Marked with a plaque on the Mount Vernon Square side
801 K Street, NW
Washington, DC, 20001
See map: Google Maps

The Historical Society of Washington, D.C., is now housed in the old Central Public Library. Founded in 1903 and popularly known as the Carnegie Library, the library was open to all residents from its inception.

The movement to provide a public library for Washingtonians began in the mid-1890s. In 1896, after considerable citizen effort led by Evening Star publisher Theodore Noyes and others, Congress passed a bill to establish a free public library and reading room in the city. Two years later the public library operated out of 1326 New York Avenue, NW. White philanthropist Andrew Carnegie donated funds to build a new library, and Mount Vernon Square was chosen as the permanent site. The resulting majestic Beaux-Arts building was designed by white New York architects Ackerman & Ross.

The largely white library staff offered programs and reading material of particular interest to African Americans. Mary Church Terrell and historian John Cromwell were regular speakers. There was also a collection of materials on African American history and culture. This was especially useful to teachers preparing for “Negro History Week” (now Black History Month). If teachers wanted to study at the library, there were separate rooms for black and white teachers, instituted at the request of white teachers and following the example of the legally segregated school system. Their students, however, studied together in the children's library.

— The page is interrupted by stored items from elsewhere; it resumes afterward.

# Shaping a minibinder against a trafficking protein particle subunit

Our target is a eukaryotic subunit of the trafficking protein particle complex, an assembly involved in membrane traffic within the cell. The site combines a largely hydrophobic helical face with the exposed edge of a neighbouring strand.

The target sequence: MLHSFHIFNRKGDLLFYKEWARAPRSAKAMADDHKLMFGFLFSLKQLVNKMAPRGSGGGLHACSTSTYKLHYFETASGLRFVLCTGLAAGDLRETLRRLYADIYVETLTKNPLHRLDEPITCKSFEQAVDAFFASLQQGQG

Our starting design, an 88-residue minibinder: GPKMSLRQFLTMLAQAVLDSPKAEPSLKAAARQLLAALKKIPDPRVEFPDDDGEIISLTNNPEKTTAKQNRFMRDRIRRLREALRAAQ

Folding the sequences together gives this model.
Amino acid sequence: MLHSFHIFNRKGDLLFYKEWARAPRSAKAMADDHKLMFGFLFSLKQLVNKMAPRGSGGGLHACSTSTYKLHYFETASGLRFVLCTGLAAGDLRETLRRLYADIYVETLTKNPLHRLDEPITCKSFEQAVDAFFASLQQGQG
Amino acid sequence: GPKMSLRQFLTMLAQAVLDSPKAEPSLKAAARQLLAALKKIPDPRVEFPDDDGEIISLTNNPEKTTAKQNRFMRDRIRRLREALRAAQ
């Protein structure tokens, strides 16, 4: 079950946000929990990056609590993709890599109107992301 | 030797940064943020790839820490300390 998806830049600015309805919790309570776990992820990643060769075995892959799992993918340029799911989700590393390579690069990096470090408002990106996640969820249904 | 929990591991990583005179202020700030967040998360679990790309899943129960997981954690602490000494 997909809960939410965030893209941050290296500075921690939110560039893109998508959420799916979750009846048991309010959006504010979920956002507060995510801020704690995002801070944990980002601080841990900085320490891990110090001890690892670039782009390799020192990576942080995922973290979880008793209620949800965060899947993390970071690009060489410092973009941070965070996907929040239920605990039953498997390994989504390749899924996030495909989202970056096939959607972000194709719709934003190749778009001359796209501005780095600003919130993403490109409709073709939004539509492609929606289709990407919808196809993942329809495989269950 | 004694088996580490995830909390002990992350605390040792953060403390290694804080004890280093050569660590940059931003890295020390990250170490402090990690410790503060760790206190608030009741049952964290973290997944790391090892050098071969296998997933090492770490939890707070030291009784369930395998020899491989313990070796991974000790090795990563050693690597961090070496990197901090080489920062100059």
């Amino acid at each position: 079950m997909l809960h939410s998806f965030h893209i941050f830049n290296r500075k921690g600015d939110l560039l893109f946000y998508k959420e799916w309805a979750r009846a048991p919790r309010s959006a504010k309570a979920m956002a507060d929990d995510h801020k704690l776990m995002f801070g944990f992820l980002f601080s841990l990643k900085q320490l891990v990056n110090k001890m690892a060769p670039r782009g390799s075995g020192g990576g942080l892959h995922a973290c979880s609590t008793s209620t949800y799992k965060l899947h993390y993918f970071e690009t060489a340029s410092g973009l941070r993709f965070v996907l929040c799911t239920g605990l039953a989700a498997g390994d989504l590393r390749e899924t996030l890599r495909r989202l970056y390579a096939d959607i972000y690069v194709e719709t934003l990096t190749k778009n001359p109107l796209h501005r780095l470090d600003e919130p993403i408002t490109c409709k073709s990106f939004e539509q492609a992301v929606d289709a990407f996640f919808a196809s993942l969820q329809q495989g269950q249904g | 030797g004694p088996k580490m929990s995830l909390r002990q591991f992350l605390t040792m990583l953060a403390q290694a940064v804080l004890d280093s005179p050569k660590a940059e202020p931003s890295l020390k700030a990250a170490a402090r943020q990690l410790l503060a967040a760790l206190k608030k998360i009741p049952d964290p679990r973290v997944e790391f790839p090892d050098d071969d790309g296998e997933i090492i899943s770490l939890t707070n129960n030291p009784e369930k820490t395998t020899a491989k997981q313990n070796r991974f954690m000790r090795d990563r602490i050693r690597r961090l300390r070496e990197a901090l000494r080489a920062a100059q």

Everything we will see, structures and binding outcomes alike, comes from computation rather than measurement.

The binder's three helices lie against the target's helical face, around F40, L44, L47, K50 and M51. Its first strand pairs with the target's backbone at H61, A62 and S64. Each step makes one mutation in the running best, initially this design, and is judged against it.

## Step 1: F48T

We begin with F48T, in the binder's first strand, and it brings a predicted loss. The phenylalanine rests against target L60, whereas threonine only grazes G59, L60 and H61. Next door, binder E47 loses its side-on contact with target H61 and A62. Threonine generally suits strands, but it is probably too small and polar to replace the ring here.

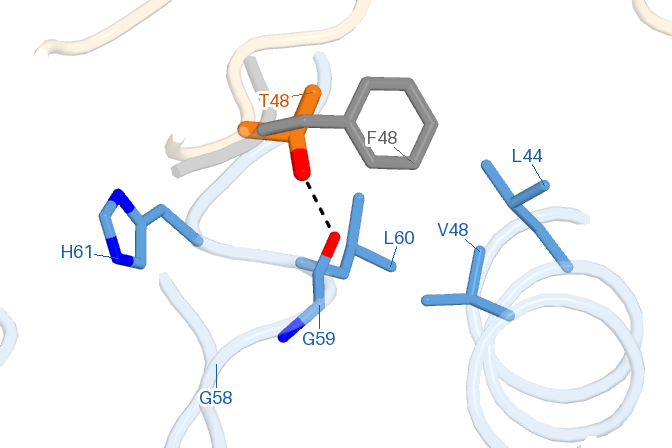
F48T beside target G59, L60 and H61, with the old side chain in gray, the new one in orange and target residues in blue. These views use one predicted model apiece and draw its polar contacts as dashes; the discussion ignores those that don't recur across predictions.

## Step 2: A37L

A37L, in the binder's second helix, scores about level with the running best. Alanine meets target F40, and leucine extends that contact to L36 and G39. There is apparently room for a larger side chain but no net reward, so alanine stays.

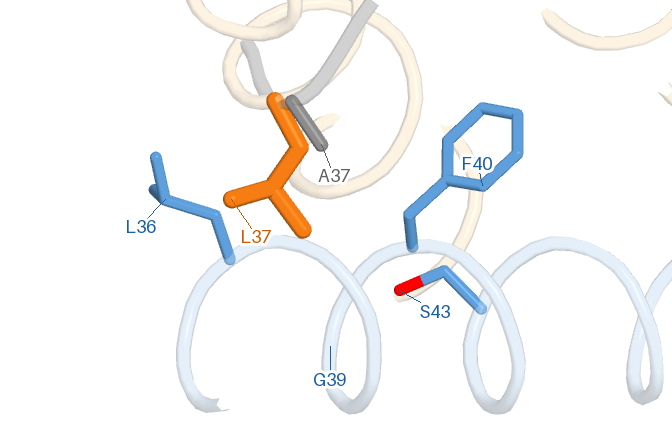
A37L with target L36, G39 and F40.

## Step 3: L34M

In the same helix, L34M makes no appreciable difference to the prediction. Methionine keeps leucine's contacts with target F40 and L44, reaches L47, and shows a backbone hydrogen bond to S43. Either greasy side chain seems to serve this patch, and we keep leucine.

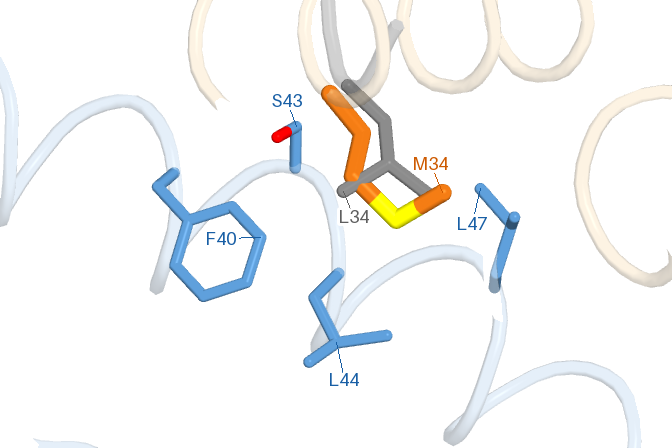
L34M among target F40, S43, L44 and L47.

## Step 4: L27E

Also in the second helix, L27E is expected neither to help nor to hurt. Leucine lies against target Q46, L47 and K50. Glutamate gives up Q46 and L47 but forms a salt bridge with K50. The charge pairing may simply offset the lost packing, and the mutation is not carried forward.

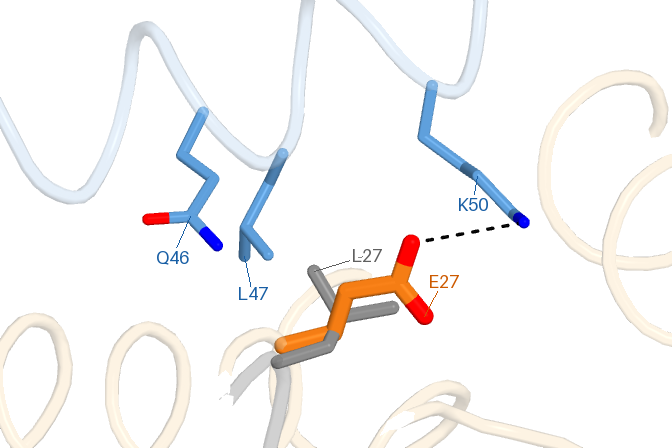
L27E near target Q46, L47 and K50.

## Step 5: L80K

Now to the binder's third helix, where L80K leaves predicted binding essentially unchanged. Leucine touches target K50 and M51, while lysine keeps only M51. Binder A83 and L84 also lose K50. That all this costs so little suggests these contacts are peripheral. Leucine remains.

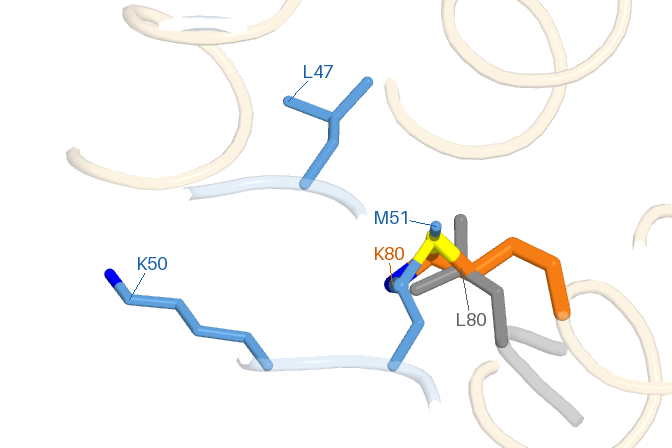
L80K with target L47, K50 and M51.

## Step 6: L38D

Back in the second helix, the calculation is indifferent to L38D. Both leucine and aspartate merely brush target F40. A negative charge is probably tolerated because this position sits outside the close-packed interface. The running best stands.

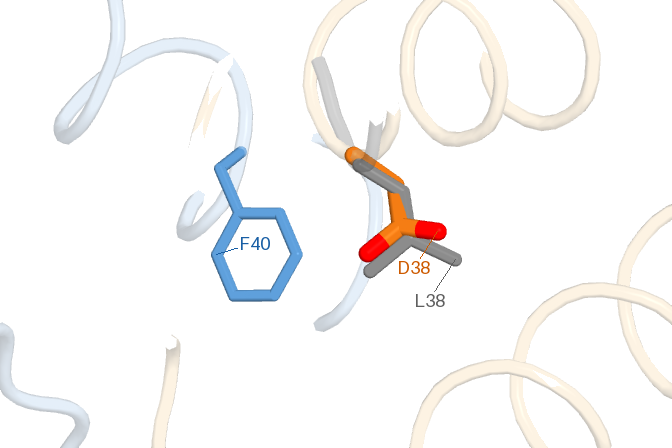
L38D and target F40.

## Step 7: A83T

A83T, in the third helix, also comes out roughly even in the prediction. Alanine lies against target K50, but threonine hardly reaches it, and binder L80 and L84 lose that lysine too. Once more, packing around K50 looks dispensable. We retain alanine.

By the 1930s the library had outgrown the building. In 1942 the administrative staff was transferred to another location. In 1972 the library and staff moved to their current location as the Martin Luther King, Jr. Library, Ninth and G streets, NW. The new building was designed by German architect Ludwig Mies van der Rohe. The Carnegie Library building continued to serve the city as the Mount Vernon campus of the University of the District of Columbia among other uses. Today it houses the Historical Society of Washington, D.C., which collects, interprets, and exhibits the city's local history. Its Kiplinger Library is open to the public for research.

Sources: 

Sandra Fitzpatrick and Maria R. Goodwin, The Guide to Black Washington, rev. ed. (New York: Hippocrene Books, 1999).

Marya Annette McQuirter, “Claiming the City: African Americans, Urbanization and Leisure in Washington, D.C., 1902-1954,” Ph.D. dissertation, University of Michigan, 2000.